- Problem to work on: The records below must be reproduced in full and without error.
· · ·
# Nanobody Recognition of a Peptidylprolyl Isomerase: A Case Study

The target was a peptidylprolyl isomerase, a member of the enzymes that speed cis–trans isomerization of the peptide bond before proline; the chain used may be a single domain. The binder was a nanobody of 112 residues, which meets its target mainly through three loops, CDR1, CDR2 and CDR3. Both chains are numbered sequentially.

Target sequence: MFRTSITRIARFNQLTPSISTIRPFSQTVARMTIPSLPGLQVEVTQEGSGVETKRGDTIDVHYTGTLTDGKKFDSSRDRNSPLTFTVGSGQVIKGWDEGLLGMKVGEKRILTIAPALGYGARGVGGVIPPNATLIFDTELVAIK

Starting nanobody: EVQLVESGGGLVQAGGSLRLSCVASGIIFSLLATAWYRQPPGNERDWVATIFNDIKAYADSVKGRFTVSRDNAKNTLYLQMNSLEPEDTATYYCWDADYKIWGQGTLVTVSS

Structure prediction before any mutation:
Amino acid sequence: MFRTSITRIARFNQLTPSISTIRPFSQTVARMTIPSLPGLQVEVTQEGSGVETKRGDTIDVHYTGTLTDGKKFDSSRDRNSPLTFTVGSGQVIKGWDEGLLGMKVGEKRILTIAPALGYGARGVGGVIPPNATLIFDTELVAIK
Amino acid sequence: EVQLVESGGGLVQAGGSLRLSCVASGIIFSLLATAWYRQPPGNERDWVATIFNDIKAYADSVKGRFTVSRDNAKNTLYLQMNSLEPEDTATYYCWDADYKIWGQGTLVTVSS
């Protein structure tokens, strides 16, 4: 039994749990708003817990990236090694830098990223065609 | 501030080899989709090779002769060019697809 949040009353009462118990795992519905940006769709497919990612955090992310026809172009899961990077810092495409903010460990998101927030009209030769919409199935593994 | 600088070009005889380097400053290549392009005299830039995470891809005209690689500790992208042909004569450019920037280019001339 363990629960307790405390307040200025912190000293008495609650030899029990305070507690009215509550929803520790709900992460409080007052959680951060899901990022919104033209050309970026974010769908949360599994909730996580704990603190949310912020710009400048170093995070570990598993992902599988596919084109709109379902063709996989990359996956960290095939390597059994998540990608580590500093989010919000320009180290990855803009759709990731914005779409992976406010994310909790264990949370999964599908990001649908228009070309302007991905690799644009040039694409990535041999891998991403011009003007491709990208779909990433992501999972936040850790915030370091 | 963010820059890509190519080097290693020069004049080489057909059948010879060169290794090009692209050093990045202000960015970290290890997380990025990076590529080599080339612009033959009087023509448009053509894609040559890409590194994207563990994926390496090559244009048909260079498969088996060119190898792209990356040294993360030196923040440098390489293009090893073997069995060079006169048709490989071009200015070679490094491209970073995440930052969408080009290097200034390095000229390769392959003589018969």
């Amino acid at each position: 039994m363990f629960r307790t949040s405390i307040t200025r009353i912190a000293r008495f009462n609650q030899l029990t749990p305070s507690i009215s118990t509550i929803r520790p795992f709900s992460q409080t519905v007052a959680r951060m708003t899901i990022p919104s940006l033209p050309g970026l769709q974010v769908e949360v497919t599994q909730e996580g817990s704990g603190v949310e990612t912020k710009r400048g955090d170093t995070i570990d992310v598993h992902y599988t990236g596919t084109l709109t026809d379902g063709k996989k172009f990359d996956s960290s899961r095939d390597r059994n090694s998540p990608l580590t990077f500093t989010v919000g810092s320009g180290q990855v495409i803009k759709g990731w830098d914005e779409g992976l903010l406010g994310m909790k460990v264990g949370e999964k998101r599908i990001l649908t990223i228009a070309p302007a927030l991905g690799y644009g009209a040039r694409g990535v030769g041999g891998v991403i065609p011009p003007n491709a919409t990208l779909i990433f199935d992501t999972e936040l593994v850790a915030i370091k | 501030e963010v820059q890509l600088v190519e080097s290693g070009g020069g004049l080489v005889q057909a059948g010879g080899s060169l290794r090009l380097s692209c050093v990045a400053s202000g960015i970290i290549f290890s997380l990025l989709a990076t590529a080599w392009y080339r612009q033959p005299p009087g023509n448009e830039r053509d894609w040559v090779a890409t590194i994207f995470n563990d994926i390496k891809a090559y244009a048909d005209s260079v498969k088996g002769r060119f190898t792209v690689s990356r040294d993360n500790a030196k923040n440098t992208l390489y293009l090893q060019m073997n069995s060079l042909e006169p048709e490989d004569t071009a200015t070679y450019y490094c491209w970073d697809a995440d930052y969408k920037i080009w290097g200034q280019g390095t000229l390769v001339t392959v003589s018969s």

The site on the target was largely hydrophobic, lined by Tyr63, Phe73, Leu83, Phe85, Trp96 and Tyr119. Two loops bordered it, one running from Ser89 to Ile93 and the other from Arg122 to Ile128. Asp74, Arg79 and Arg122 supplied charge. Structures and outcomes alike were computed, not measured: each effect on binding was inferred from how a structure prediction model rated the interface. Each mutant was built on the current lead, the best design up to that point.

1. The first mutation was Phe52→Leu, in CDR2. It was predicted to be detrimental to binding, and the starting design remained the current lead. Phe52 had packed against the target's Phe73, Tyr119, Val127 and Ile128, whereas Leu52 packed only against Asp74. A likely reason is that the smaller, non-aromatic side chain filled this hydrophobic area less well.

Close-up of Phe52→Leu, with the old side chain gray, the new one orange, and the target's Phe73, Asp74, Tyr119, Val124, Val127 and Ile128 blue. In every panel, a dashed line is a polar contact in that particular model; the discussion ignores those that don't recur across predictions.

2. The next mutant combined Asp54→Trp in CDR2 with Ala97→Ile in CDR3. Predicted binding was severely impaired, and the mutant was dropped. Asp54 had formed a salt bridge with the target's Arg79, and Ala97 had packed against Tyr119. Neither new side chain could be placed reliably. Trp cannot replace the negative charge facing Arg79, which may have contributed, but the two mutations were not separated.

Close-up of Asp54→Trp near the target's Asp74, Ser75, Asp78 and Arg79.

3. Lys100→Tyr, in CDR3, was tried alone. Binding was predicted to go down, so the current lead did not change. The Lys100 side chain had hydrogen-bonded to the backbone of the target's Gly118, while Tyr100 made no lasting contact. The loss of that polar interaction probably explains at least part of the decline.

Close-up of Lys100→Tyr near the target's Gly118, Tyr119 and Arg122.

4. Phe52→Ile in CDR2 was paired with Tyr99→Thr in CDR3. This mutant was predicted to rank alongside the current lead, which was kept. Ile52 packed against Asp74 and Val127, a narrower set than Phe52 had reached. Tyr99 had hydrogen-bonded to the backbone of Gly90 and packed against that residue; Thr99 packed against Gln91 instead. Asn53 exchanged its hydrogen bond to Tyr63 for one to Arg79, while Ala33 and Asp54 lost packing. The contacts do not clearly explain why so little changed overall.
· · ·
- Your solution:
# Nanobody Recognition of a Peptidylprolyl Isomerase: A Case Study

The target was a peptidylprolyl isomerase, a member of the enzymes that speed cis–trans isomerization of the peptide bond before proline; the chain used may be a single domain. The binder was a nanobody of 112 residues, which meets its target mainly through three loops, CDR1, CDR2 and CDR3. Both chains are numbered sequentially.

Target sequence: MFRTSITRIARFNQLTPSISTIRPFSQTVARMTIPSLPGLQVEVTQEGSGVETKRGDTIDVHYTGTLTDGKKFDSSRDRNSPLTFTVGSGQVIKGWDEGLLGMKVGEKRILTIAPALGYGARGVGGVIPPNATLIFDTELVAIK

Starting nanobody: EVQLVESGGGLVQAGGSLRLSCVASGIIFSLLATAWYRQPPGNERDWVATIFNDIKAYADSVKGRFTVSRDNAKNTLYLQMNSLEPEDTATYYCWDADYKIWGQGTLVTVSS

Structure prediction before any mutation:
Amino acid sequence: MFRTSITRIARFNQLTPSISTIRPFSQTVARMTIPSLPGLQVEVTQEGSGVETKRGDTIDVHYTGTLTDGKKFDSSRDRNSPLTFTVGSGQVIKGWDEGLLGMKVGEKRILTIAPALGYGARGVGGVIPPNATLIFDTELVAIK
Amino acid sequence: EVQLVESGGGLVQAGGSLRLSCVASGIIFSLLATAWYRQPPGNERDWVATIFNDIKAYADSVKGRFTVSRDNAKNTLYLQMNSLEPEDTATYYCWDADYKIWGQGTLVTVSS
């Protein structure tokens, strides 16, 4: 039994749990708003817990990236090694830098990223065609 | 501030080899989709090779002769060019697809 949040009353009462118990795992519905940006769709497919990612955090992310026809172009899961990077810092495409903010460990998101927030009209030769919409199935593994 | 600088070009005889380097400053290549392009005299830039995470891809005209690689500790992208042909004569450019920037280019001339 363990629960307790405390307040200025912190000293008495609650030899029990305070507690009215509550929803520790709900992460409080007052959680951060899901990022919104033209050309970026974010769908949360599994909730996580704990603190949310912020710009400048170093995070570990598993992902599988596919084109709109379902063709996989990359996956960290095939390597059994998540990608580590500093989010919000320009180290990855803009759709990731914005779409992976406010994310909790264990949370999964599908990001649908228009070309302007991905690799644009040039694409990535041999891998991403011009003007491709990208779909990433992501999972936040850790915030370091 | 963010820059890509190519080097290693020069004049080489057909059948010879060169290794090009692209050093990045202000960015970290290890997380990025990076590529080599080339612009033959009087023509448009053509894609040559890409590194994207563990994926390496090559244009048909260079498969088996060119190898792209990356040294993360030196923040440098390489293009090893073997069995060079006169048709490989071009200015070679490094491209970073995440930052969408080009290097200034390095000229390769392959003589018969």
């Amino acid at each position: 039994m363990f629960r307790t949040s405390i307040t200025r009353i912190a000293r008495f009462n609650q030899l029990t749990p305070s507690i009215s118990t509550i929803r520790p795992f709900s992460q409080t519905v007052a959680r951060m708003t899901i990022p919104s940006l033209p050309g970026l769709q974010v769908e949360v497919t599994q909730e996580g817990s704990g603190v949310e990612t912020k710009r400048g955090d170093t995070i570990d992310v598993h992902y599988t990236g596919t084109l709109t026809d379902g063709k996989k172009f990359d996956s960290s899961r095939d390597r059994n090694s998540p990608l580590t990077f500093t989010v919000g810092s320009g180290q990855v495409i803009k759709g990731w830098d914005e779409g992976l903010l406010g994310m909790k460990v264990g949370e999964k998101r599908i990001l649908t990223i228009a070309p302007a927030l991905g690799y644009g009209a040039r694409g990535v030769g041999g891998v991403i065609p011009p003007n491709a919409t990208l779909i990433f199935d992501t999972e936040l593994v850790a915030i370091k | 501030e963010v820059q890509l600088v190519e080097s290693g070009g020069g004049l080489v005889q057909a059948g010879g080899s060169l290794r090009l380097s692209c050093v990045a400053s202000g960015i970290i290549f290890s997380l990025l989709a990076t590529a080599w392009y080339r612009q033959p005299p009087g023509n448009e830039r053509d894609w040559v090779a890409t590194i994207f995470n563990d994926i390496k891809a090559y244009a048909d005209s260079v498969k088996g002769r060119f190898t792209v690689s990356r040294d993360n500790a030196k923040n440098t992208l390489y293009l090893q060019m073997n069995s060079l042909e006169p048709e490989d004569t071009a200015t070679y450019y490094c491209w970073d697809a995440d930052y969408k920037i080009w290097g200034q280019g390095t000229l390769v001339t392959v003589s018969s």

The site on the target was largely hydrophobic, lined by Tyr63, Phe73, Leu83, Phe85, Trp96 and Tyr119. Two loops bordered it, one running from Ser89 to Ile93 and the other from Arg122 to Ile128. Asp74, Arg79 and Arg122 supplied charge. Structures and outcomes alike were computed, not measured: each effect on binding was inferred from how a structure prediction model rated the interface. Each mutant was built on the current lead, the best design up to that point.

1. The first mutation was Phe52→Leu, in CDR2. It was predicted to be detrimental to binding, and the starting design remained the current lead. Phe52 had packed against the target's Phe73, Tyr119, Val127 and Ile128, whereas Leu52 packed only against Asp74. A likely reason is that the smaller, non-aromatic side chain filled this hydrophobic area less well.

Close-up of Phe52→Leu, with the old side chain gray, the new one orange, and the target's Phe73, Asp74, Tyr119, Val124, Val127 and Ile128 blue. In every panel, a dashed line is a polar contact in that particular model; the discussion ignores those that don't recur across predictions.

2. The next mutant combined Asp54→Trp in CDR2 with Ala97→Ile in CDR3. Predicted binding was severely impaired, and the mutant was dropped. Asp54 had formed a salt bridge with the target's Arg79, and Ala97 had packed against Tyr119. Neither new side chain could be placed reliably. Trp cannot replace the negative charge facing Arg79, which may have contributed, but the two mutations were not separated.

Close-up of Asp54→Trp near the target's Asp74, Ser75, Asp78 and Arg79.

3. Lys100→Tyr, in CDR3, was tried alone. Binding was predicted to go down, so the current lead did not change. The Lys100 side chain had hydrogen-bonded to the backbone of the target's Gly118, while Tyr100 made no lasting contact. The loss of that polar interaction probably explains at least part of the decline.

Close-up of Lys100→Tyr near the target's Gly118, Tyr119 and Arg122.

4. Phe52→Ile in CDR2 was paired with Tyr99→Thr in CDR3. This mutant was predicted to rank alongside the current lead, which was kept. Ile52 packed against Asp74 and Val127, a narrower set than Phe52 had reached. Tyr99 had hydrogen-bonded to the backbone of Gly90 and packed against that residue; Thr99 packed against Gln91 instead. Asn53 exchanged its hydrogen bond to Tyr63 for one to Arg79, while Ala33 and Asp54 lost packing. The contacts do not clearly explain why so little changed overall.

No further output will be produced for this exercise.